We’ve compiled each state’s online business search database for your convenience.
If you’re filing Articles of Incorporation in Washington D.C., visit the Department of Consumer and Regulatory Affair’s website to verify that you aren’t trying to incorporate a business with the same name as another.
The Pros and Cons of Incorporating a Business
Below are the major pros and cons of incorporating a business. Make sure you discuss these advantages and disadvantages with your legal or financial adviser before making your decision.
Pros of incorporating a business:
- Protects the owner from the corporation’s liability
- Can raise capital through the sale of stock
- Provides employees with the opportunity to buy stock
- Establishes a clearly defined business structure
- Easier to transfer ownership
- Potential tax savings
- May give your business more credibility
- Corporations can have unlimited life
Cons of incorporating a business:
- Expensive filing fees
- Troublesome and time-consuming process with lots of paperwork
- Must keep detailed records of finances, shareholder meetings, and corporate decisions
- Risk of double taxation
4. Frequently Asked Questions (FAQ)
Why do I need to create Articles of Incorporation?
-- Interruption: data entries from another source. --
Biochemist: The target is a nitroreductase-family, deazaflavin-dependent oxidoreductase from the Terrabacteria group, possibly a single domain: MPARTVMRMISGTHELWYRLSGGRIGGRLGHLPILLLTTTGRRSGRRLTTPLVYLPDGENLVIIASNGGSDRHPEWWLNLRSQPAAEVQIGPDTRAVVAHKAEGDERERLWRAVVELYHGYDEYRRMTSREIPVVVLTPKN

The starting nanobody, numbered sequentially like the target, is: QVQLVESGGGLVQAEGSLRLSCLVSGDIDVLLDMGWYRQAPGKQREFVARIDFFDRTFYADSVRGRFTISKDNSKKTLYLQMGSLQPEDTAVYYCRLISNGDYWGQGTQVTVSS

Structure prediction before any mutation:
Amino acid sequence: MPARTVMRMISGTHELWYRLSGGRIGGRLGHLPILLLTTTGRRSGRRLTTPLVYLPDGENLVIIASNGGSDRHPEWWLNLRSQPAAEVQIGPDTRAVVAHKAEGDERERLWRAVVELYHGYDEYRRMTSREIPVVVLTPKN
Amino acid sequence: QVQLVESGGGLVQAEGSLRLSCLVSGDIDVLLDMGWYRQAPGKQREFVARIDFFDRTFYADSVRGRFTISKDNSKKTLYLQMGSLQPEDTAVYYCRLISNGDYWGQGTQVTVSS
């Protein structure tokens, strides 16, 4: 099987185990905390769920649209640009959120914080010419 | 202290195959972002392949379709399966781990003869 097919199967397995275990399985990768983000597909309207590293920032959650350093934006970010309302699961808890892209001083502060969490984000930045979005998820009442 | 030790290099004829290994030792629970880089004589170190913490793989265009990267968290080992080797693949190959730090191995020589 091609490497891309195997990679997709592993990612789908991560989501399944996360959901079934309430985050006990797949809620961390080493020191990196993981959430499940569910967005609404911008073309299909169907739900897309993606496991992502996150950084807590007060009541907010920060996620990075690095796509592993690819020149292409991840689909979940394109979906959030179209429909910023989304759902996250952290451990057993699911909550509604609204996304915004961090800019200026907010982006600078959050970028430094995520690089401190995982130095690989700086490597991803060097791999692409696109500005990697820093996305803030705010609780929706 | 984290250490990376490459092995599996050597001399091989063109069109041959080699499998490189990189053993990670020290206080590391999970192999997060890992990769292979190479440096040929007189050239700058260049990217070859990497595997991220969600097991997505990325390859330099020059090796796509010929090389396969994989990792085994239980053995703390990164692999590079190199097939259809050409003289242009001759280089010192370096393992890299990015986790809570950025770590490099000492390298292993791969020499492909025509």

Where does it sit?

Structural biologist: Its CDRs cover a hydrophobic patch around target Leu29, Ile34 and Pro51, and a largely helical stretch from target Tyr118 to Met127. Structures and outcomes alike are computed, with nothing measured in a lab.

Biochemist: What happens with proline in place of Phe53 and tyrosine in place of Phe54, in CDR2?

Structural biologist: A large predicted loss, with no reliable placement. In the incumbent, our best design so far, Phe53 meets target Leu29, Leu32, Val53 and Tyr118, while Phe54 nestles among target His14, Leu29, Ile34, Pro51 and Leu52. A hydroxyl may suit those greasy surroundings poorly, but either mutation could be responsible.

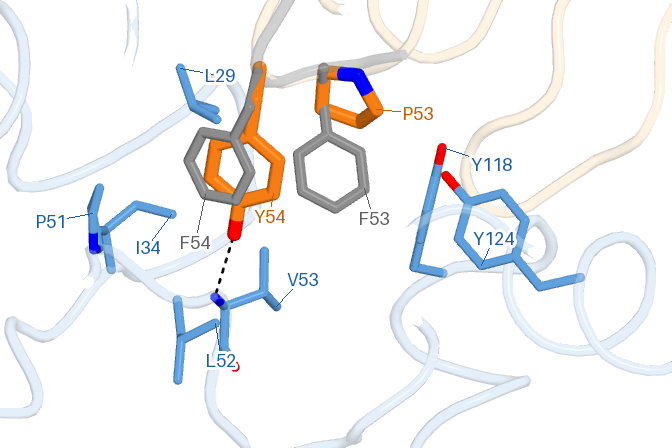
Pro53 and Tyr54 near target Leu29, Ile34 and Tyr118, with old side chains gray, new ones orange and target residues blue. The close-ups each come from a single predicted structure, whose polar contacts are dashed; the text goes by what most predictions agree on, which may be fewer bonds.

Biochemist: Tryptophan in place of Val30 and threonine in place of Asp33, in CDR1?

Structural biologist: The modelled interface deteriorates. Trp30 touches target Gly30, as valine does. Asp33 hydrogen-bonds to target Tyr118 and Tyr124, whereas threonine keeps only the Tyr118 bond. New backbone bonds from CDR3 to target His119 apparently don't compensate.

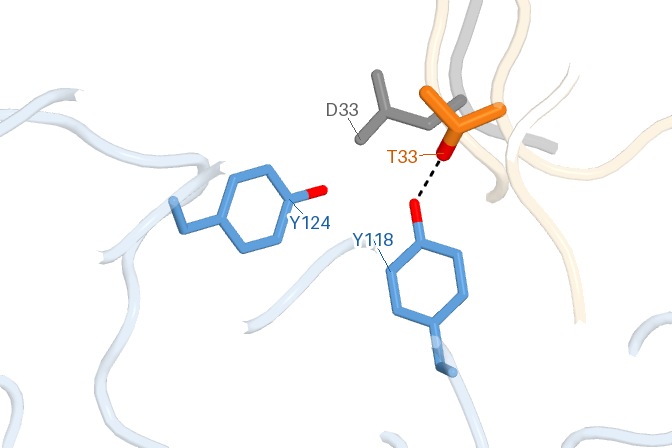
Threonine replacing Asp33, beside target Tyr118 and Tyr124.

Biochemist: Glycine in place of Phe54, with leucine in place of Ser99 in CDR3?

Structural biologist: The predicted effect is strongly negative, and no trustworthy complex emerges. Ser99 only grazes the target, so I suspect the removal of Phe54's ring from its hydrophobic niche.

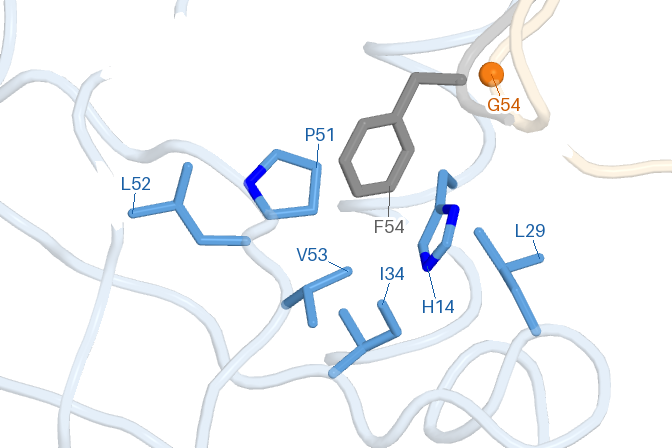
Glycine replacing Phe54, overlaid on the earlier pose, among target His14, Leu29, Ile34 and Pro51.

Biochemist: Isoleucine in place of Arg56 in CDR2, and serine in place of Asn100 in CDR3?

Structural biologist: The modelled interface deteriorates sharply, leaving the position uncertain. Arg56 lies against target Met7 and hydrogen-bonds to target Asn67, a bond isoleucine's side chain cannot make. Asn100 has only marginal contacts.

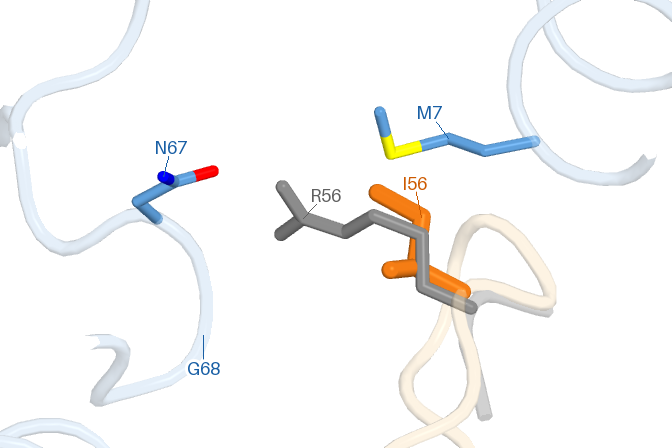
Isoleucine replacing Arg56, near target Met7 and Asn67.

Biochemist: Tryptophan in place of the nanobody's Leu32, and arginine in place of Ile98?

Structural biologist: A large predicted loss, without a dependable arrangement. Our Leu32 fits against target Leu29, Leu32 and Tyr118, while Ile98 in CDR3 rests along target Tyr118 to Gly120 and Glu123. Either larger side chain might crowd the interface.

A formally incorporated business legally separates you from your company. The owner cannot be held personally liable for company debts, obligations, or risks.
If you don’t file Articles of Incorporation and wish to remain an unincorporated business, the law will treat you and your business as one entity — known as a sole proprietorship. As a sole proprietor, creditors can go after both your personal and company assets for a business debt.
What are bylaws?
Corporate bylaws are the everyday rules and guidelines of running a business, such as not mixing your personal debts and assets with those of your business. Additionally, Articles of Incorporation and Bylaws may be needed to formalize the incorporation process.
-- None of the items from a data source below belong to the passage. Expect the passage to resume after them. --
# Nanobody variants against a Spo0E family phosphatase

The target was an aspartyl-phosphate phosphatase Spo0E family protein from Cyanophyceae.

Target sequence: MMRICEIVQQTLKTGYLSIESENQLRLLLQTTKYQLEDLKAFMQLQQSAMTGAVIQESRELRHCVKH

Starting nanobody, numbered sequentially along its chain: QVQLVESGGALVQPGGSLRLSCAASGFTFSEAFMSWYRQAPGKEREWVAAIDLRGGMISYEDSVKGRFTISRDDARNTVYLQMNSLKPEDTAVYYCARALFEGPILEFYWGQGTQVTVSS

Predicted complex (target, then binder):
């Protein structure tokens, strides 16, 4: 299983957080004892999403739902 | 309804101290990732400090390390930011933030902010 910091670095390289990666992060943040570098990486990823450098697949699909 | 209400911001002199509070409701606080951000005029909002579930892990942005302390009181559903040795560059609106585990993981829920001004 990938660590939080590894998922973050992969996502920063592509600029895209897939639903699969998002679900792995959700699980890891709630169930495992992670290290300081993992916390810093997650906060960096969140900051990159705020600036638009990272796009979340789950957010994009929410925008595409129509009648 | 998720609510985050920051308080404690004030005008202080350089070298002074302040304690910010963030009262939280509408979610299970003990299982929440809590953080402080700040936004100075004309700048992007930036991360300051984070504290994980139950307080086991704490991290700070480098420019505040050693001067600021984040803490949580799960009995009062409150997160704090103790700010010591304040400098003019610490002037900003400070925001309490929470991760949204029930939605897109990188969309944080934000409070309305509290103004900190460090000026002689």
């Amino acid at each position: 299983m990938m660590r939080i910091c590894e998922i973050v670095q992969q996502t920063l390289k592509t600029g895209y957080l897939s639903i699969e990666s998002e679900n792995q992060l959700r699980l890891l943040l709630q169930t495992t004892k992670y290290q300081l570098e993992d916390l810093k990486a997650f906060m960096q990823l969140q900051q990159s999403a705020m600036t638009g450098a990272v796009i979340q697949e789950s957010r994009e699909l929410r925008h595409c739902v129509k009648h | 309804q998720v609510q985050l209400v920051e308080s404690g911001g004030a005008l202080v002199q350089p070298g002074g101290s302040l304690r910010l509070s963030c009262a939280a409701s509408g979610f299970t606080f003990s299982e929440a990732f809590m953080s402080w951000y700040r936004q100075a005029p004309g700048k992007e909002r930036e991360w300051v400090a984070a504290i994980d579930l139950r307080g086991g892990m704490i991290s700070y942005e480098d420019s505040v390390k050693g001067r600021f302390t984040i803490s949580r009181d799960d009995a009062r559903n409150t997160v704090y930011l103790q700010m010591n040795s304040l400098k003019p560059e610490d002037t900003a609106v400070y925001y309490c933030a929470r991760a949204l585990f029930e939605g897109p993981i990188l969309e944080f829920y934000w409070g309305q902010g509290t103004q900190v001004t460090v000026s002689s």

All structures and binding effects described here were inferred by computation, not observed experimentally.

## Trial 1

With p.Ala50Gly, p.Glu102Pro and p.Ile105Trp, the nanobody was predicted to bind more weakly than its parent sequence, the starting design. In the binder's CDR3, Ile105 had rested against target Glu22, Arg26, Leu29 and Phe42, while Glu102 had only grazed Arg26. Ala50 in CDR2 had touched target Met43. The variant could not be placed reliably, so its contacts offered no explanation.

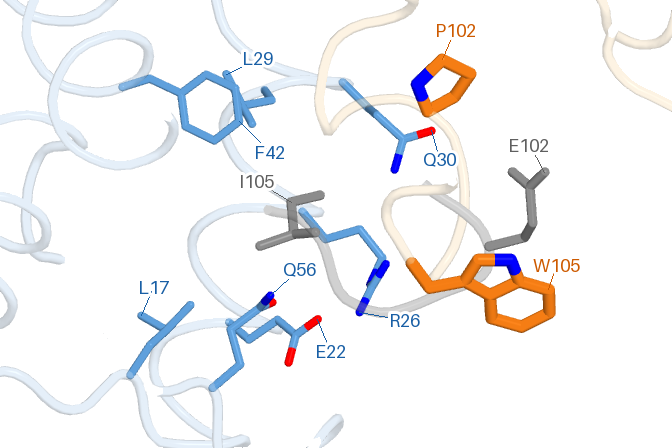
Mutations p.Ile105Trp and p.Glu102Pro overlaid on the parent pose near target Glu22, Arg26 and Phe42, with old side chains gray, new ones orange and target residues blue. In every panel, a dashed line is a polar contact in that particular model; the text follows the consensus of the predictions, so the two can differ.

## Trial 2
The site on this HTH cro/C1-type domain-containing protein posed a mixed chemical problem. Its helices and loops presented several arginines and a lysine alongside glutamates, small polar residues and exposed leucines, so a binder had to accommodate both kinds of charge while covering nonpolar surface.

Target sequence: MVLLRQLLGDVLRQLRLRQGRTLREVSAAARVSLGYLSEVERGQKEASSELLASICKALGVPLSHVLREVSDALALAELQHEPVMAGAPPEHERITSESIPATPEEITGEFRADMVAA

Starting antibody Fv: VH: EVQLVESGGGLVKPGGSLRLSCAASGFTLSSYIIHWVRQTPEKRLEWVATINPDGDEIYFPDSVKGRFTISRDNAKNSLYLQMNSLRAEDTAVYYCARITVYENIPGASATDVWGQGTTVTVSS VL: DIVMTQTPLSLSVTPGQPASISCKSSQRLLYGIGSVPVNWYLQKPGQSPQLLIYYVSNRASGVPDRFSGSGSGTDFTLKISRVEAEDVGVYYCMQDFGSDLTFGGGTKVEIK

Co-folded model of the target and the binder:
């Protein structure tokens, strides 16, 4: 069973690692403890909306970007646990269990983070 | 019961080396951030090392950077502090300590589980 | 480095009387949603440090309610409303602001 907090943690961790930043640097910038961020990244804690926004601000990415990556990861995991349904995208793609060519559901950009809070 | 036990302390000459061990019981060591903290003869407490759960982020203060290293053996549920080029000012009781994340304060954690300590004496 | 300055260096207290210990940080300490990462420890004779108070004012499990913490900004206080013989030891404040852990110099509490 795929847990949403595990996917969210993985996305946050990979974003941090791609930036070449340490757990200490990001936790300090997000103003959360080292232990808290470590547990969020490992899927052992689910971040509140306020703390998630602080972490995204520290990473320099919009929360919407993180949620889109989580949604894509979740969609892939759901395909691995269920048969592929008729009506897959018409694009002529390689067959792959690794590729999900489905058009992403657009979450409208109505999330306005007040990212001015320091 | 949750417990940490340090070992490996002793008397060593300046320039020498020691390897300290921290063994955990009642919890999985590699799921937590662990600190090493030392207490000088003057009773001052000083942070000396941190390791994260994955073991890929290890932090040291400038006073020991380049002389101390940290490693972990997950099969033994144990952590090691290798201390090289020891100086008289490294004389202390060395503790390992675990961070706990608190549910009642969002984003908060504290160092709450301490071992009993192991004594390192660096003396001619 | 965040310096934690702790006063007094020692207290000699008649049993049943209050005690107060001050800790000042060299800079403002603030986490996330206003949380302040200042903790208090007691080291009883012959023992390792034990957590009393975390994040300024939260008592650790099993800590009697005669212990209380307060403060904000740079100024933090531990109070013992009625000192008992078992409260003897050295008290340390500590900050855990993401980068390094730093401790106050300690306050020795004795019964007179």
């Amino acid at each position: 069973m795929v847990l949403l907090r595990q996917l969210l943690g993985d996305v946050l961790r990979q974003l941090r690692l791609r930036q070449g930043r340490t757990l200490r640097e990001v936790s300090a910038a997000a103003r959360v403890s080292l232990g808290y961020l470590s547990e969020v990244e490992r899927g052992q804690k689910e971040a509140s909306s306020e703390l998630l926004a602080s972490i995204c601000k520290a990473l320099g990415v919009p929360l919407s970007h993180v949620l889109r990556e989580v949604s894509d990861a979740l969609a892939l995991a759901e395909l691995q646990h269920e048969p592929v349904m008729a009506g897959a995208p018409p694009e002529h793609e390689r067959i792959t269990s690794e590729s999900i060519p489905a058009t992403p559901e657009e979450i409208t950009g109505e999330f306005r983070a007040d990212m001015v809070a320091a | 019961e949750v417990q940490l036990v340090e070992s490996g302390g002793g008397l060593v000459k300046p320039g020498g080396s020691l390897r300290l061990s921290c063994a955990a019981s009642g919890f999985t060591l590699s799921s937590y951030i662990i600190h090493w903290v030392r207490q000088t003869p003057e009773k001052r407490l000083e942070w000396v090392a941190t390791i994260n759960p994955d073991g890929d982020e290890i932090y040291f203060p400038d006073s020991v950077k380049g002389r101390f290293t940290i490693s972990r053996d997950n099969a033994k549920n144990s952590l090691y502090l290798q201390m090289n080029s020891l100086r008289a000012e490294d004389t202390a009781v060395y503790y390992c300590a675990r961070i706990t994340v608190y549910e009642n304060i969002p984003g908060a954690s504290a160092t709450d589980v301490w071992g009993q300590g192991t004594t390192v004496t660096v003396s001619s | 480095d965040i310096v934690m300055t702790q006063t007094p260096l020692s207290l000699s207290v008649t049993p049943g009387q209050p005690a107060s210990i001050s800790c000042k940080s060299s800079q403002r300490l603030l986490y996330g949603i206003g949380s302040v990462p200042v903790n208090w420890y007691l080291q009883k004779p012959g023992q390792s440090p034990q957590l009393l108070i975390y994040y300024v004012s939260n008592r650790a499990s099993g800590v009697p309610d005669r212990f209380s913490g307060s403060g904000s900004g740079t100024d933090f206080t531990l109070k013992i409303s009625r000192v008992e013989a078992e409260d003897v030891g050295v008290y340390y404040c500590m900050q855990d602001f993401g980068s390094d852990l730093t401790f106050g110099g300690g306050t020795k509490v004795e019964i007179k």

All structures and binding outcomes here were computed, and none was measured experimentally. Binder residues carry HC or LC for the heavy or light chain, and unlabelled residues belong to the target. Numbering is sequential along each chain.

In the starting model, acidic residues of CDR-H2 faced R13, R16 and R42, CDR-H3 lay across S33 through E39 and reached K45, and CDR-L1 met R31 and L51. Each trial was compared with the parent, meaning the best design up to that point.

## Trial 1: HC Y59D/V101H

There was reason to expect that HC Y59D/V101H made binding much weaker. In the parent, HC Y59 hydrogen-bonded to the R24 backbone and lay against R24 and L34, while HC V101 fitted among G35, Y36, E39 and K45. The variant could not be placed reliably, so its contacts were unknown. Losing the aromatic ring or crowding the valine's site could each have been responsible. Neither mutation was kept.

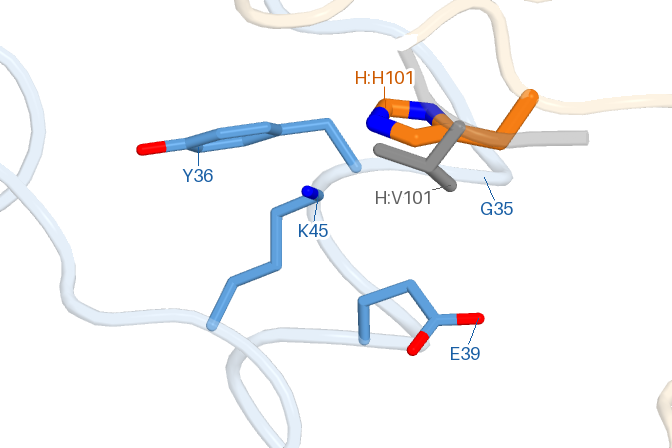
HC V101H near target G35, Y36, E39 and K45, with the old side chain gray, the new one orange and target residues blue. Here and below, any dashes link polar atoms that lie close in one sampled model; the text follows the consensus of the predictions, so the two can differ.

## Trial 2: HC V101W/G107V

What is the corporation’s principal place of business?
The principal place of business is where the company conducts its primary operations.
What should be included in the purpose of incorporation?
The statement of purpose in your Articles of Incorporation should clearly explain what your business plans to do as a corporation. Many companies use an open-ended and broad statement of purpose (i.e., any lawful activity) in case they expand businesses or operations.
INVOLVED PARTIES QUESTIONS
Who is the registered agent?
The registered agent is the person or business entity who receives legal notices and paperwork for the corporation. Most states allow a natural person, state resident, corporation, limited liability company (LLC), limited liability partnership (LLP), or statutory trust to be designated as your registered agent. Additionally, in some states (such as Connecticut) your registered agent must procure a certificate of authority to conduct business within that state if they are not a domestic entity.
What do I include if the registered agent is an individual?
If the resident agent is an individual, you need to include the individual’s address of residence.
Who is the incorporator?
The incorporator is the person who prepares and signs the Articles of Incorporation and files them with the Secretary of State.
Who is the director?
The director is the person(s) who will oversee the overall affairs of the company.
Who are the officers?
The officers are the person(s) who will manage daily business affairs (i.e., President, VP, Secretary) for the company.
AUTHORIZED CAPITAL QUESTIONS
What is authorized capital?
Authorized capital is the amount of stock the company will issue, and it determines the worth of an incorporated company. Include information like the total number of authorized shares, type of stock, and the par value, if any, in your Articles of Incorporation.